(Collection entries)
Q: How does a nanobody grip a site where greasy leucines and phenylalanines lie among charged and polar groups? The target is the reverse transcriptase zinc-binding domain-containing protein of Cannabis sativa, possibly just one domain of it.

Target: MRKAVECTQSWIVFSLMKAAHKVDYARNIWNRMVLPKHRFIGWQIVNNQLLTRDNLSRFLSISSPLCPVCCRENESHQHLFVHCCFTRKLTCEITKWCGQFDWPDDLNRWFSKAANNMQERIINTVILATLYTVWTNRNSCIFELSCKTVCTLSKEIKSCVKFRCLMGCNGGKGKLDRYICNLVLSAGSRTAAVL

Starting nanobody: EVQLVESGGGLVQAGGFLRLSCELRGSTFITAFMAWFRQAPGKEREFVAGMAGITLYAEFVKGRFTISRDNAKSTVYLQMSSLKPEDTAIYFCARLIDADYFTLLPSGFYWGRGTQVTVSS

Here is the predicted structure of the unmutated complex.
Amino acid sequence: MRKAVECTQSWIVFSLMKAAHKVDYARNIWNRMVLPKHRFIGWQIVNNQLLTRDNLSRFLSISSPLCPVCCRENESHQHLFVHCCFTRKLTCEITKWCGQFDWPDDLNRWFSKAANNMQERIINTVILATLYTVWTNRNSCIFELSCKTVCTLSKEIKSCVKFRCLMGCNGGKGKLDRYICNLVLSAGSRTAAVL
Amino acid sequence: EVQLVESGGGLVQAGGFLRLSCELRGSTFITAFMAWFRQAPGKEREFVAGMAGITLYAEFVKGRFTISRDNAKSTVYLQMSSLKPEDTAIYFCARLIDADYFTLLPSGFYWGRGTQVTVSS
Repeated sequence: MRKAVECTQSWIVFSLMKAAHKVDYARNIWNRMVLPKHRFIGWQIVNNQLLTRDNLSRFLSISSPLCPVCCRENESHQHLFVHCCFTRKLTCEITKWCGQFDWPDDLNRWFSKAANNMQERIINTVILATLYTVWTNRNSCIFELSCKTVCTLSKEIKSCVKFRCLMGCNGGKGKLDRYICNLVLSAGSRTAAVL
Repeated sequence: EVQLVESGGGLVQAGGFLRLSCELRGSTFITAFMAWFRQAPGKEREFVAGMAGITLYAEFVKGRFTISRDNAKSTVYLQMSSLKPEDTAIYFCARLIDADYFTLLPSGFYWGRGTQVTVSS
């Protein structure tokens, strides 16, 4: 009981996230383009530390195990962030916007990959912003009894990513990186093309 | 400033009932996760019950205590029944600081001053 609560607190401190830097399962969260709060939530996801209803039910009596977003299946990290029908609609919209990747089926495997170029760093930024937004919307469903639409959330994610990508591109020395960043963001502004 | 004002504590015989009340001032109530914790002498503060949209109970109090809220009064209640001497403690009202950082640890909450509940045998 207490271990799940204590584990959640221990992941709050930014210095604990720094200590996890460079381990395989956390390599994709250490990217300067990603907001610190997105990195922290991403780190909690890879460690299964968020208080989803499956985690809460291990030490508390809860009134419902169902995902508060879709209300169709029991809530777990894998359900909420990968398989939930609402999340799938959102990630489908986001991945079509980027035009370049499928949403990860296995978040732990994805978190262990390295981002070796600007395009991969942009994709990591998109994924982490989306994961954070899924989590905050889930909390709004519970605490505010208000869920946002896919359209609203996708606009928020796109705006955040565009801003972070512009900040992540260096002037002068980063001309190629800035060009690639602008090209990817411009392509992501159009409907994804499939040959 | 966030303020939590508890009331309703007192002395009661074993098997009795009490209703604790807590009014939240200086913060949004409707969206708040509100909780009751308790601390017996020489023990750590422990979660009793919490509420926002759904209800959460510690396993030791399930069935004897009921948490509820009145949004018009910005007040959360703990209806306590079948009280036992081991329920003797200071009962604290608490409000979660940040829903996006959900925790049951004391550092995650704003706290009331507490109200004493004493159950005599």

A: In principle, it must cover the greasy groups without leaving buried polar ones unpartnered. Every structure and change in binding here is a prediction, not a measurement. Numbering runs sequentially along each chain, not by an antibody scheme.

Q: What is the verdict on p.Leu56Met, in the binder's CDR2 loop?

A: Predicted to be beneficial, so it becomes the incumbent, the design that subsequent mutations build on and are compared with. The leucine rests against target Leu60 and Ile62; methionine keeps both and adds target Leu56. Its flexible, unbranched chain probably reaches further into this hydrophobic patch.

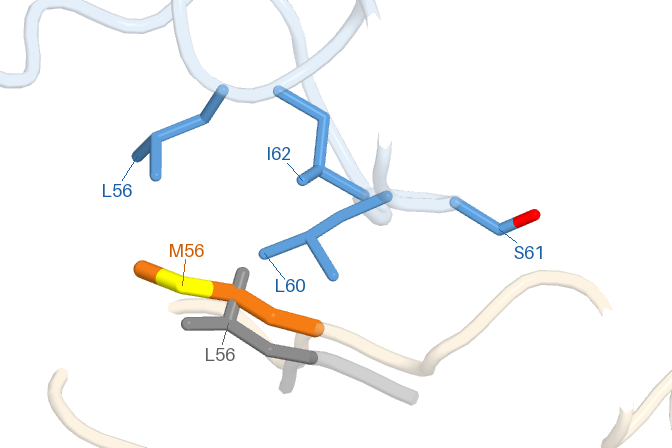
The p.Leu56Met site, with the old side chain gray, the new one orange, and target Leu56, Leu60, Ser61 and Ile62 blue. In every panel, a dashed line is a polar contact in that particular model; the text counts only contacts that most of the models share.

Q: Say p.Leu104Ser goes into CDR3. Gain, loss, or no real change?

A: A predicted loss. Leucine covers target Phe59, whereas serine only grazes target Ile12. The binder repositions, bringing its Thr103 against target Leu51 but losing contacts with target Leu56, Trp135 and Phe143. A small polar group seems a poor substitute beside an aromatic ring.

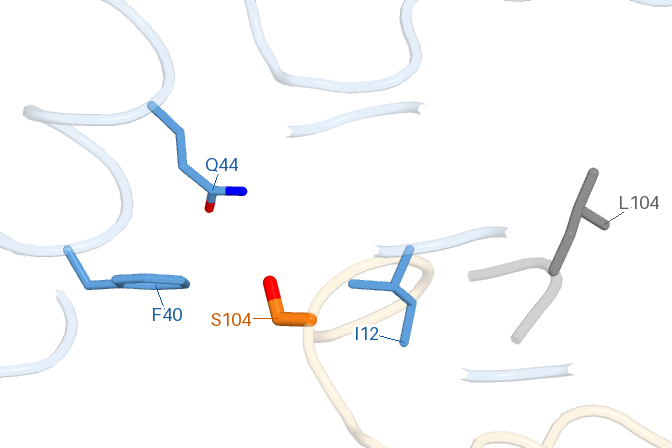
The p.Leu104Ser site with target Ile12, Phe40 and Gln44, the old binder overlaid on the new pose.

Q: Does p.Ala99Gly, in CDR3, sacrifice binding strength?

=== Aim of the task ===
From the records above, copy every line that includes the word "only".

=== Answer to this problem ===
The p.Leu56Met site, with the old side chain gray, the new one orange, and target Leu56, Leu60, Ser61 and Ile62 blue. In every panel, a dashed line is a polar contact in that particular model; the text counts only contacts that most of the models share.
A: A predicted loss. Leucine covers target Phe59, whereas serine only grazes target Ile12. The binder repositions, bringing its Thr103 against target Leu51 but losing contacts with target Leu56, Trp135 and Phe143. A small polar group seems a poor substitute beside an aromatic ring.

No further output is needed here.